Here, the predictive value of baseline NLR and subsequent kinetics for survival were consistently observed. A high dNLR within 3 months could further stratify the OS only in patients with an elevated baseline NLR (≥2.4). Neither PLR nor dPLR was predictive of OS or PFS in this cohort. Only one prior study has evaluated the predictive role of NLR and PLR in a dynamic setting in HCC patients treated with SBRT.24 They focused on a population with small HCC and CTP class A liver function, among them only 50 patients had an available peri-treatment immune profile (taken at median 7 days before and 10 days after SBRT) for analysis. They found that the low post-SBRT PLR <263 and limited NLR kinetics <2.7-fold were predictive of better OS and/or PFS, whereas baseline values of these parameters had no association with patients’ survival. The discrepancy between that study and the present study may be due to differences in the composition of the enrolled populations.
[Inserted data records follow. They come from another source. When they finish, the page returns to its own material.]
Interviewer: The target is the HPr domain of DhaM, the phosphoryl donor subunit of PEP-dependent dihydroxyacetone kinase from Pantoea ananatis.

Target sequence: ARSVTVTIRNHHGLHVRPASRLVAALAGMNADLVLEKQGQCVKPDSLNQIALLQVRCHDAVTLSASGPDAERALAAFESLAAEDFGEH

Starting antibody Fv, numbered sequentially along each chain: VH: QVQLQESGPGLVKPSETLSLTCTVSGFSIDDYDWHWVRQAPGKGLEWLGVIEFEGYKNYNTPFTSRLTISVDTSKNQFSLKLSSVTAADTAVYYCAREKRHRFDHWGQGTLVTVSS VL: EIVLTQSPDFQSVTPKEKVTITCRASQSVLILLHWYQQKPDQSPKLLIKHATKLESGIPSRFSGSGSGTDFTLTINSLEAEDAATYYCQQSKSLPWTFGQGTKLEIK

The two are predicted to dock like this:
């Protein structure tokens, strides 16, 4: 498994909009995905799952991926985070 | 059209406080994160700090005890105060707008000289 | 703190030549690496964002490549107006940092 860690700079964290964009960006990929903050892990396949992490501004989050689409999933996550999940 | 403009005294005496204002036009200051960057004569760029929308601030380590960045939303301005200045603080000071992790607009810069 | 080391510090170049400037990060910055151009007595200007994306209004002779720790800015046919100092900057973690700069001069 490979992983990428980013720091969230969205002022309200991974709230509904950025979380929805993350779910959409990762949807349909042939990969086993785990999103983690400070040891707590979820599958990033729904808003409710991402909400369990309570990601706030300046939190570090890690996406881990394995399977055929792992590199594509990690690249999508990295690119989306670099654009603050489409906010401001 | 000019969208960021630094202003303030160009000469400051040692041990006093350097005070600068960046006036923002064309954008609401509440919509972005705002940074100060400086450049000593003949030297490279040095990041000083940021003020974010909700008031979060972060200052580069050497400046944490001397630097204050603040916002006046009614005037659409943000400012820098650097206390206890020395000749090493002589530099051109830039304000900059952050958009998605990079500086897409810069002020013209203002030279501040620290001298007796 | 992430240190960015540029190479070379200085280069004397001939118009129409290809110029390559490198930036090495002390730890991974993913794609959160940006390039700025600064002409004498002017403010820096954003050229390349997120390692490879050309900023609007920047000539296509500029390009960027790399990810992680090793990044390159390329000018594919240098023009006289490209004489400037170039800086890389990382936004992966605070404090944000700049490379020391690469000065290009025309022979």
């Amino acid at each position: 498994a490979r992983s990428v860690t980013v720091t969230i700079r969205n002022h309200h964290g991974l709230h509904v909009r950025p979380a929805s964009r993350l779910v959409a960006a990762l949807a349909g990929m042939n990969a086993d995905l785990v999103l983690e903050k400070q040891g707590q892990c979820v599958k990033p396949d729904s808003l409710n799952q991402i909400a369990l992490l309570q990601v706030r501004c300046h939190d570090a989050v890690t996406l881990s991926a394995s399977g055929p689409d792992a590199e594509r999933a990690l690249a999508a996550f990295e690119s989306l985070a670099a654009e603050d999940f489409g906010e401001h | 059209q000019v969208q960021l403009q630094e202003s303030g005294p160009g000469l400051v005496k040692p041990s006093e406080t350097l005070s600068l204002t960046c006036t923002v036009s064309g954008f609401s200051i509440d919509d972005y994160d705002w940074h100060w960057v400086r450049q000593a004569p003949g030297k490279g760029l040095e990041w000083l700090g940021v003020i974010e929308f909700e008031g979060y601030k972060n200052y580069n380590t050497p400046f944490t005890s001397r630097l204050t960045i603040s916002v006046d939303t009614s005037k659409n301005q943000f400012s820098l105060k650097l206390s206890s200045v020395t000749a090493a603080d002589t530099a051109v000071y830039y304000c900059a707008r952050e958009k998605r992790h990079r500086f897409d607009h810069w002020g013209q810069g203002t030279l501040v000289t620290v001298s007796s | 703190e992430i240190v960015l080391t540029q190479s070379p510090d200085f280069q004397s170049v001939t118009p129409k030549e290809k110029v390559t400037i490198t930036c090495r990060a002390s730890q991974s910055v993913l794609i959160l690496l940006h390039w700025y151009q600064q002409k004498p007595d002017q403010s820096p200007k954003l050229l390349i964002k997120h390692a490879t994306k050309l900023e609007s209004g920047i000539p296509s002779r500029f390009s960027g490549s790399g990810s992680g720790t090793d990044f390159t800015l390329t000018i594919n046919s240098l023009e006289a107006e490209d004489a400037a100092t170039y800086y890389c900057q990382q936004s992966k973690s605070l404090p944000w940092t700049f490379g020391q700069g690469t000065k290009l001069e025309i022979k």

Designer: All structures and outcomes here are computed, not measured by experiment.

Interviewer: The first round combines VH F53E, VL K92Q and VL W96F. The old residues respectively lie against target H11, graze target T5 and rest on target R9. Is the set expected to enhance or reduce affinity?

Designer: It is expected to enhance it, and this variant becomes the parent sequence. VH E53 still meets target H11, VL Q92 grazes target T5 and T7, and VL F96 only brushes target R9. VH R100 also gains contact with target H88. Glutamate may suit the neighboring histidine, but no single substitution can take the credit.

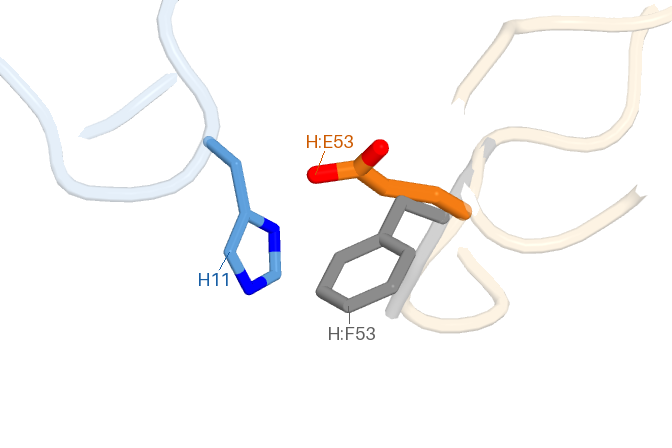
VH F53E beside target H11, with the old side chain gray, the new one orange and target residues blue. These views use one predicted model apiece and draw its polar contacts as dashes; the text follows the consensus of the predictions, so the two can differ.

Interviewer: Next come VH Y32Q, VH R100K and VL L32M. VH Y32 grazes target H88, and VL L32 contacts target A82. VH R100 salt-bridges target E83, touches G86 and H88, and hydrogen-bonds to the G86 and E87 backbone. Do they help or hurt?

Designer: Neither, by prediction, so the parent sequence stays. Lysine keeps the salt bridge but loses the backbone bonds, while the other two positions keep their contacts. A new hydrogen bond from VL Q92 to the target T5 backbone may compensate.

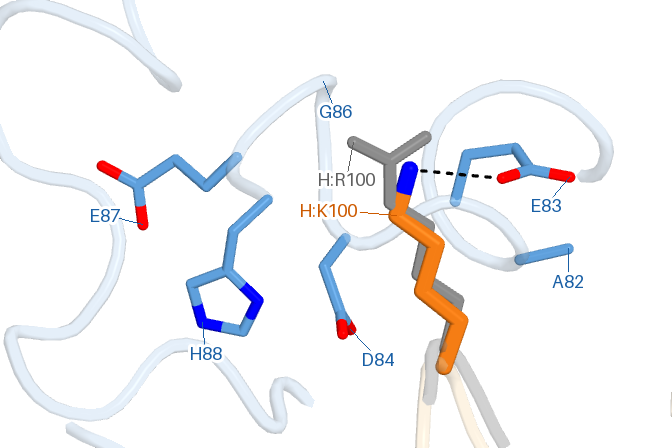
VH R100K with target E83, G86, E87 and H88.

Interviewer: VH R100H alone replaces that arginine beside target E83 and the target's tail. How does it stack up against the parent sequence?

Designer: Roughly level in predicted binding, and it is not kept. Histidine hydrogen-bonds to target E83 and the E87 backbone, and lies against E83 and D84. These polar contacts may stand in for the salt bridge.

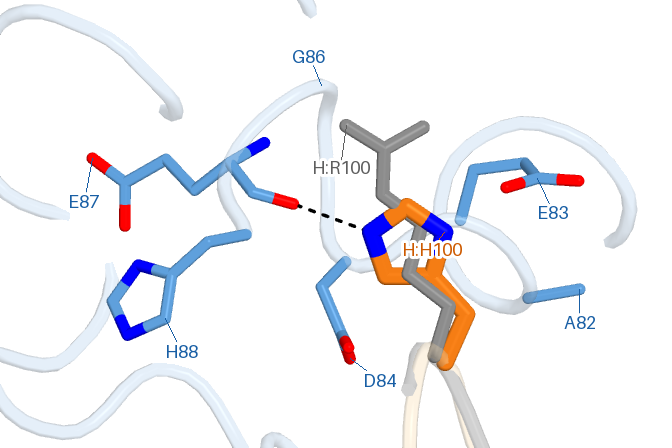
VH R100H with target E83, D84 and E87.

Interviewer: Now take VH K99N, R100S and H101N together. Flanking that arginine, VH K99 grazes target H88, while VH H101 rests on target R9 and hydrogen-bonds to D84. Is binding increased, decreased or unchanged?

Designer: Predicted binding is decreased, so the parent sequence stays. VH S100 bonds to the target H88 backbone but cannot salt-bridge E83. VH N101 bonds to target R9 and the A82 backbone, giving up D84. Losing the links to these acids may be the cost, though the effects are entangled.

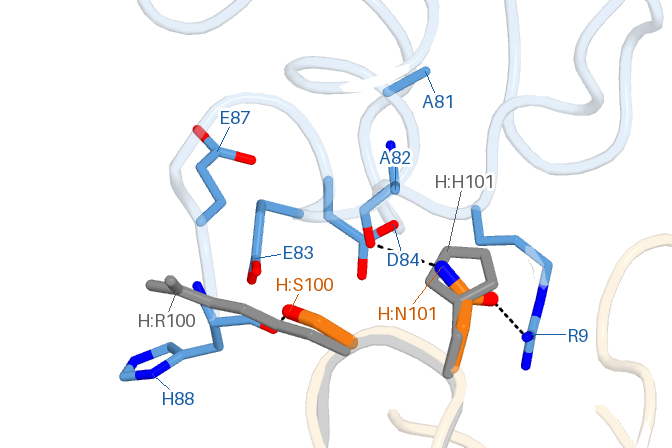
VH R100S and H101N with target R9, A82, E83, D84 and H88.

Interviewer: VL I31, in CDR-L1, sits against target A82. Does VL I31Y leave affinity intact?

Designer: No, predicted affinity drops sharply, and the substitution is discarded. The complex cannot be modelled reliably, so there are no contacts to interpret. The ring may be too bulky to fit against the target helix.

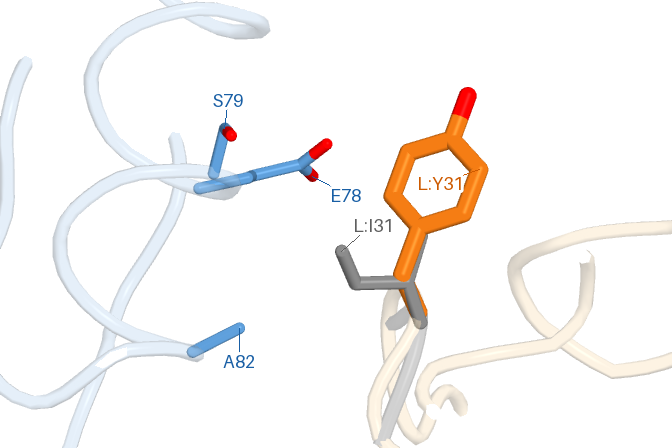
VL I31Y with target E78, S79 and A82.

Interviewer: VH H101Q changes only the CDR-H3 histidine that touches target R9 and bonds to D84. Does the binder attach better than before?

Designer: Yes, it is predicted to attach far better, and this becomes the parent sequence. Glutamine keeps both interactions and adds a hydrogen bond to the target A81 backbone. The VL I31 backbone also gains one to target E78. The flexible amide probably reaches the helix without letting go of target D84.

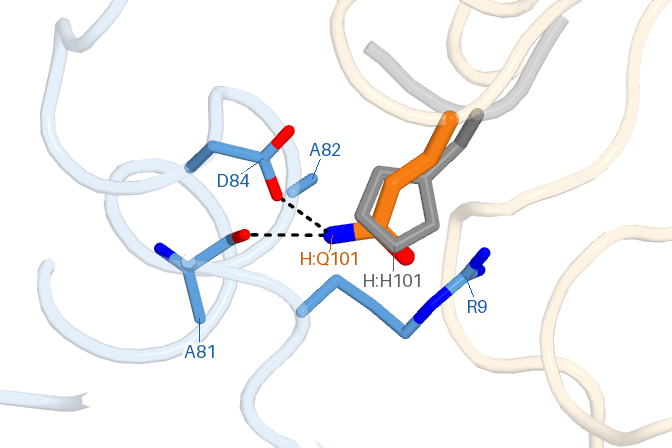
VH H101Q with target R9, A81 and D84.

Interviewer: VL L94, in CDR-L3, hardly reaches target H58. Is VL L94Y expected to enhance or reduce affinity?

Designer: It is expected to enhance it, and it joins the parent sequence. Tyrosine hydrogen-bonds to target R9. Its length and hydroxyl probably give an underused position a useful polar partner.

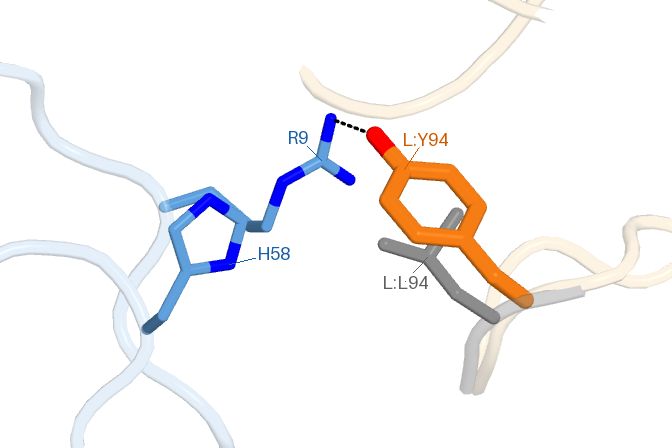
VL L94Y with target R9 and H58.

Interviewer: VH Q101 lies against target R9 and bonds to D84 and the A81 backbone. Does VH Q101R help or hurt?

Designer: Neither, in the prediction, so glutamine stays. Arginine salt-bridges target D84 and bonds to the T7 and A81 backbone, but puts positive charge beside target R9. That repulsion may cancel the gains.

Baseline liver reserve by CTP class is an established criterion in candidate selection and/or dose constraints in liver radiotherapy, where CTP A patients had better radiation tolerance and less liver toxicity compared to CTP B/C groups as shown in this cohort and most studies. The mechanisms by which SBRT confers liver toxicity and the causes for different toxicity results between liver function groups remain to be elucidated. A divergent activity of pro-inflammatory cytokines, such as tumor necrosis factor α, was noted between HCC patients of different CTP scores at baseline and early during liver SBRT.35,36 This variable cytokine profile by liver function was suggested to mediate the differential radiation sensitivity of the liver and the development of liver toxicity, thereby affecting survival. In this cohort, the baseline CTP class was identified as the only predictor of dNLR after SBRT, and the difference in dNLR between CTP groups mainly arises from the post-SBRT change. It supports the presence of variable pro-inflammatory effects of radiation by liver function, probably through their divergent cytokine profile, contributing to the individual radiation tolerance. Given that dNLR is not predictive of PFS in this cohort, the OS difference between dNLR groups is likely attributable to their differential risk of liver toxicity. An augmented inflammation may be a key component for liver dysfunction after radiation, where dNLR of 1.9 is the optimal threshold for developing liver toxicity. In this regard, liver toxicity may be targetable with anti-inflammatory pharmaceuticals, and dNLR may be a monitoring tool for managing liver toxicity.37

This study had several limitations. First, given the retrospective nature of the study, peri-SBRT CBC data were not acquired at the same time point; it may add bias in measuring dNLR. Second, most included patients have underlying HBV infection and advanced disease; thus, the results may not be generalizable to the population of different aetiology or stage. Third, the long study duration causes the heterogeneity in the selection of radiotherapy machine and the technique to manage breathing motion. Fourth, the study was limited by relatively small numbers of patients in one institute; although this is the largest study on peri-SBRT immune changes. The effect of sequential treatments for recurrent tumors on the OS was also hard to estimate. Lastly, liver toxicity analysis was limited because of some missing data. Further validation in an independent cohort is warranted.

Conclusion

Our data demonstrate that liver SBRT produces a systemic pro-inflammatory effect as measured by dNLR in most HCC patients. Baseline NLR and dNLR can complementarily predict OS outcomes following SBRT for HCC. dNLR was associated with patients’ baseline liver function that is linked to risk of liver toxicity, suggesting the role of augmented inflammation in the development of radiation-related liver damage, where dNLR of 1.9 may be an optimal threshold. Additional studies are warranted to validate the prognostic value of dNLR and disclose their underlying mechanism in relation to liver toxicity.